Bemiddeling wordt vaak begrepen als een neutrale tussenkomst tussen twee partijen die het oneens zijn. Maar wie met conflicten werkt, weet dat een oppervlakkige dialoog zelden volstaat. Dat mensen bij elkaar zitten, betekent nog niet dat ze tot elkaar kunnen spreken. Dat er woorden vallen, betekent nog niet dat er geluisterd wordt.

“Bemiddelen” is niet zomaar bemiddelen. Het is pas werkelijk bemiddeling wanneer het gesprek gedragen wordt door een heldere structuur die psychologische veiligheid en redelijkheid waarborgt. In die structuur speelt het conflictoplossend gesprek een sleutelrol als de dragende kern van bemiddeling als conflictoplossende praktijk.

Het conflictoplossend gesprek als fundament

Het conflictoplossend gesprek ís de basis van bemiddeling. Wat bemiddeling effectief maakt, is niet haar juridische vorm of procedurele inkadering, maar het gedeelde commitment aan een gesprek waarin ruimte bestaat voor redelijkheid, psychologische veiligheid en relationeel herstel. Wanneer dat kader ontbreekt, wordt “bemiddeling” niet meer dan een gesprek in de marge — zonder bescherming, zonder richting, zonder verantwoordelijkheid.

Tussen veiligheid en verantwoordelijkheid

In veel conflicten ligt het probleem niet bij de feiten, maar bij de relatie. Of nog preciezer: bij het onvermogen om die relatie op een respectvolle en evenwaardige manier bespreekbaar te maken. In het conflictoplossend gesprek krijgt dat relationele aspect een centrale plaats.

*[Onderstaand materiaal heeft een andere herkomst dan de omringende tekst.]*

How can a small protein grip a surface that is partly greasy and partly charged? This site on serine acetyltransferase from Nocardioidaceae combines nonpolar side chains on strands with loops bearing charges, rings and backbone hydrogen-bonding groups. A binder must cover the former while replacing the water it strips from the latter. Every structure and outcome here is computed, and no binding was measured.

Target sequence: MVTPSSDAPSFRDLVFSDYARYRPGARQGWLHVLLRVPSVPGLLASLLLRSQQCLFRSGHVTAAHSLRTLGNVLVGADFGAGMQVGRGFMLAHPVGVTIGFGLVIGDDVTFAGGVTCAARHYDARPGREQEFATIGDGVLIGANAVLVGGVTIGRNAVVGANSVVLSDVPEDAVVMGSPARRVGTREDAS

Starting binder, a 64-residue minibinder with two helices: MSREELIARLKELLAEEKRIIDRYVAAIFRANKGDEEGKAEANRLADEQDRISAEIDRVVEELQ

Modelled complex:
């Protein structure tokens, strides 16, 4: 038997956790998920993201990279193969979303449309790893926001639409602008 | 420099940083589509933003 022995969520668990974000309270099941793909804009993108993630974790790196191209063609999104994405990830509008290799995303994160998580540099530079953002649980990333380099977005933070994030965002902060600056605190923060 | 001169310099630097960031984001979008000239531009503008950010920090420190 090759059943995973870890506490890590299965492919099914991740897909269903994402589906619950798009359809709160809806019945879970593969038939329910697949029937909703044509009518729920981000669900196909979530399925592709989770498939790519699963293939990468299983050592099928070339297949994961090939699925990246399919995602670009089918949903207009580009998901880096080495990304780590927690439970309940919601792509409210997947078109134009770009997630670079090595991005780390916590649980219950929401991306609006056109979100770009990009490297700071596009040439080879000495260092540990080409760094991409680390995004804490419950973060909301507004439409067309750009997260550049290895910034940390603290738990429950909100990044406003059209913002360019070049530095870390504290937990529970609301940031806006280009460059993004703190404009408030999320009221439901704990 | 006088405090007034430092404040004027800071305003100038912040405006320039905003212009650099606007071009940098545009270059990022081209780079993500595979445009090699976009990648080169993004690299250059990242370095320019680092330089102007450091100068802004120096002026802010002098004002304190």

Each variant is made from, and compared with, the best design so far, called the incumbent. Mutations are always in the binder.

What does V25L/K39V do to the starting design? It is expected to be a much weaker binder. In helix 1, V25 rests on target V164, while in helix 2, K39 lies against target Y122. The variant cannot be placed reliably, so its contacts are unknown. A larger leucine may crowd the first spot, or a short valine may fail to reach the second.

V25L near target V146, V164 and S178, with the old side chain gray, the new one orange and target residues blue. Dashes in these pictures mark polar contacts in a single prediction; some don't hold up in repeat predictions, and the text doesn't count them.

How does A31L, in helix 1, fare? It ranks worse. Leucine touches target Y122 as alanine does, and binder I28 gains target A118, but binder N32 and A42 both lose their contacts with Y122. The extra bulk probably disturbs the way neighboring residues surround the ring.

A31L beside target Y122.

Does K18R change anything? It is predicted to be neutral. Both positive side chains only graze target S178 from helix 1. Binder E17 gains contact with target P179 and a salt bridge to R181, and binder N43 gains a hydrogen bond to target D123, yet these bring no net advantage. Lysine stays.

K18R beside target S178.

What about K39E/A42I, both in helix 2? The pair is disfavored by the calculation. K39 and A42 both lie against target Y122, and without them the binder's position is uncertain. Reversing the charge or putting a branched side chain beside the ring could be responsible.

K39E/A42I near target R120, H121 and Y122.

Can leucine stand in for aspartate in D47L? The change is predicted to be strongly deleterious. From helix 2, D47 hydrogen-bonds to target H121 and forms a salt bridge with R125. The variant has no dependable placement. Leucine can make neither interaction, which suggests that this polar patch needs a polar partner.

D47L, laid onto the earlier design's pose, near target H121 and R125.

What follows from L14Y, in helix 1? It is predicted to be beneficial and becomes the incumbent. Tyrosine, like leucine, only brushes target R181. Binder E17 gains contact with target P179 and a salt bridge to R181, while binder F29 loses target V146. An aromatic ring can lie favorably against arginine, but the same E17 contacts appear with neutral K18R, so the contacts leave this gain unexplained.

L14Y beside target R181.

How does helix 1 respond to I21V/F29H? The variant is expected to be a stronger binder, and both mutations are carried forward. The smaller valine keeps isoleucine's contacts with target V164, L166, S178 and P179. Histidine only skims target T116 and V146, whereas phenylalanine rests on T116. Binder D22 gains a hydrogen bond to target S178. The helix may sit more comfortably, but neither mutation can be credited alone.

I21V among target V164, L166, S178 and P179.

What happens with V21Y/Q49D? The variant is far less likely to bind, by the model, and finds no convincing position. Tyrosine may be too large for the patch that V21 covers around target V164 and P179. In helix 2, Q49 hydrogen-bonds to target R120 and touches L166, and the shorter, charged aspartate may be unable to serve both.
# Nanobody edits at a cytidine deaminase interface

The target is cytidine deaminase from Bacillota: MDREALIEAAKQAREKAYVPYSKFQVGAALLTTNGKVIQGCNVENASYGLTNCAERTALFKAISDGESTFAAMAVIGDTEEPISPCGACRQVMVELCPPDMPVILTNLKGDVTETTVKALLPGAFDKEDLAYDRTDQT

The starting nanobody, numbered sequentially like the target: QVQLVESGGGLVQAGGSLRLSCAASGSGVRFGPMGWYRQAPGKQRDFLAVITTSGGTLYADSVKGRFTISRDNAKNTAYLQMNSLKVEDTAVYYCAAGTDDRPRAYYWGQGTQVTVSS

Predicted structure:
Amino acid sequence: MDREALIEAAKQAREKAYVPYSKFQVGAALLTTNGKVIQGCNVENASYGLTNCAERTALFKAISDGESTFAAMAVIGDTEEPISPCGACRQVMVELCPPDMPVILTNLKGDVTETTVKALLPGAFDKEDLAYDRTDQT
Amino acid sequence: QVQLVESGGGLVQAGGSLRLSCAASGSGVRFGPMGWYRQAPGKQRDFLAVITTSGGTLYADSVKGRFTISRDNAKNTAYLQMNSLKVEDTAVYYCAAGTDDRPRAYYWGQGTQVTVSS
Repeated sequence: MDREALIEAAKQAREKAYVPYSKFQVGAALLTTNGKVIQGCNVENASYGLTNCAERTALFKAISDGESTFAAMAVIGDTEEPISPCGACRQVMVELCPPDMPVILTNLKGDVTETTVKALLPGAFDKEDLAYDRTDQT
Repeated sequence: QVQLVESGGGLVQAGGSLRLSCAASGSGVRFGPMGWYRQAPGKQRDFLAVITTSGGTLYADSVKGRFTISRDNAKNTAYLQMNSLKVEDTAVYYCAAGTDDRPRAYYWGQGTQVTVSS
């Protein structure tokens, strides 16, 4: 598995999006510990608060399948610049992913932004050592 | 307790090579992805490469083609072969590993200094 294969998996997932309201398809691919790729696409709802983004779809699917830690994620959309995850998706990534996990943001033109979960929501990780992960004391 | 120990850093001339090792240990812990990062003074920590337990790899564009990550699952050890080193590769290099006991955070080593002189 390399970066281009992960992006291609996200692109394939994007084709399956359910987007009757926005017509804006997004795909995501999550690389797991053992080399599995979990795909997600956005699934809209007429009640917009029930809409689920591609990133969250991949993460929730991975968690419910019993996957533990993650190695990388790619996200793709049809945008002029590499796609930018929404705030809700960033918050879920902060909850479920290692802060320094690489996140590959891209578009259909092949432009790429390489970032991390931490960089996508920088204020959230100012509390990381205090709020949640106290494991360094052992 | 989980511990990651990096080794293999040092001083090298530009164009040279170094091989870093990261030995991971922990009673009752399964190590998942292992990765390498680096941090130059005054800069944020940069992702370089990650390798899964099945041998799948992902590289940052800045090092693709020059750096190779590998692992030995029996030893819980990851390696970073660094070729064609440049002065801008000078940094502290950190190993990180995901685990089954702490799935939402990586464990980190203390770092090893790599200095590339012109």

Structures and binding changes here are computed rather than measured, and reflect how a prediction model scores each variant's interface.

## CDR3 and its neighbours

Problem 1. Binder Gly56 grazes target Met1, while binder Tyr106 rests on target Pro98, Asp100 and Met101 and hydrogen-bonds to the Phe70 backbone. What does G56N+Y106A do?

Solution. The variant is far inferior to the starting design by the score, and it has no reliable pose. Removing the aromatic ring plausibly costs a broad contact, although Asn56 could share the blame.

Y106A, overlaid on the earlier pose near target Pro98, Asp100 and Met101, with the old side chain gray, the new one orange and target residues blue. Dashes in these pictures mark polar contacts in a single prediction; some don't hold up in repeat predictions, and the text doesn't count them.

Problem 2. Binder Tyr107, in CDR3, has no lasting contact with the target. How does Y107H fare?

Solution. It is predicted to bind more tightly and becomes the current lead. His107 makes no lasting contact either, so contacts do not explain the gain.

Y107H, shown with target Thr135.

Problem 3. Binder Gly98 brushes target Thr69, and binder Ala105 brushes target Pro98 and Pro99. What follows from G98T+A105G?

De facilitator zorgt voor een symbolische gespreksruimte waarin elke deelnemer aan het gesprek vrij kan spreken – op welke manier ze zich ook tot elkaar verhouden. Het einddoel is niet het toekennen van gelijk maar concrete afspraken over de manier waarop het verschil een plaats kan krijgen in een hertekende relatie. Dat vraagt een respectvolle omgang met elkaar en dat argumenten niet oneigenlijk worden gebruikt. De facilitator zorgt voor een structuur met bijzondere aandacht voor het verband tussen taal en psychologische veiligheid.

Het gesprek als onthulling

Een conflictoplossend gesprek is een proces waarin onderliggende intenties zorgvuldig worden ontrafeld. Vaak zijn die intenties verhuld door redeneringen, strategisch taalgebruik of verwijzingen naar formele posities. Toch is het precies die laag — de laag van bedoelingen, belangen en positioneringen — die zichtbaar moet worden om tot werkelijke dialoog te komen.

Zodra intenties expliciet op tafel liggen, worden ze bespreekbaar. En eens ze bespreekbaar zijn, ontstaat er ruimte: ruimte waarin elke partij in volle vrijheid kan kiezen hoe ze zich wil verhouden tot wat zichtbaar is geworden. Dán pas wordt autonomie werkelijk mogelijk.

Het gesprek legt ook bloot welke machtsstructuren — informeel of formeel — de interactie kleuren, en hoe ze subtiel sturen of verbloemen wat eigenlijk aan de orde is. Hier ligt een fundamentele opdracht voor de facilitator: erop toezien dat alles wat bepalend is, ook daadwerkelijk uitgesproken wordt. 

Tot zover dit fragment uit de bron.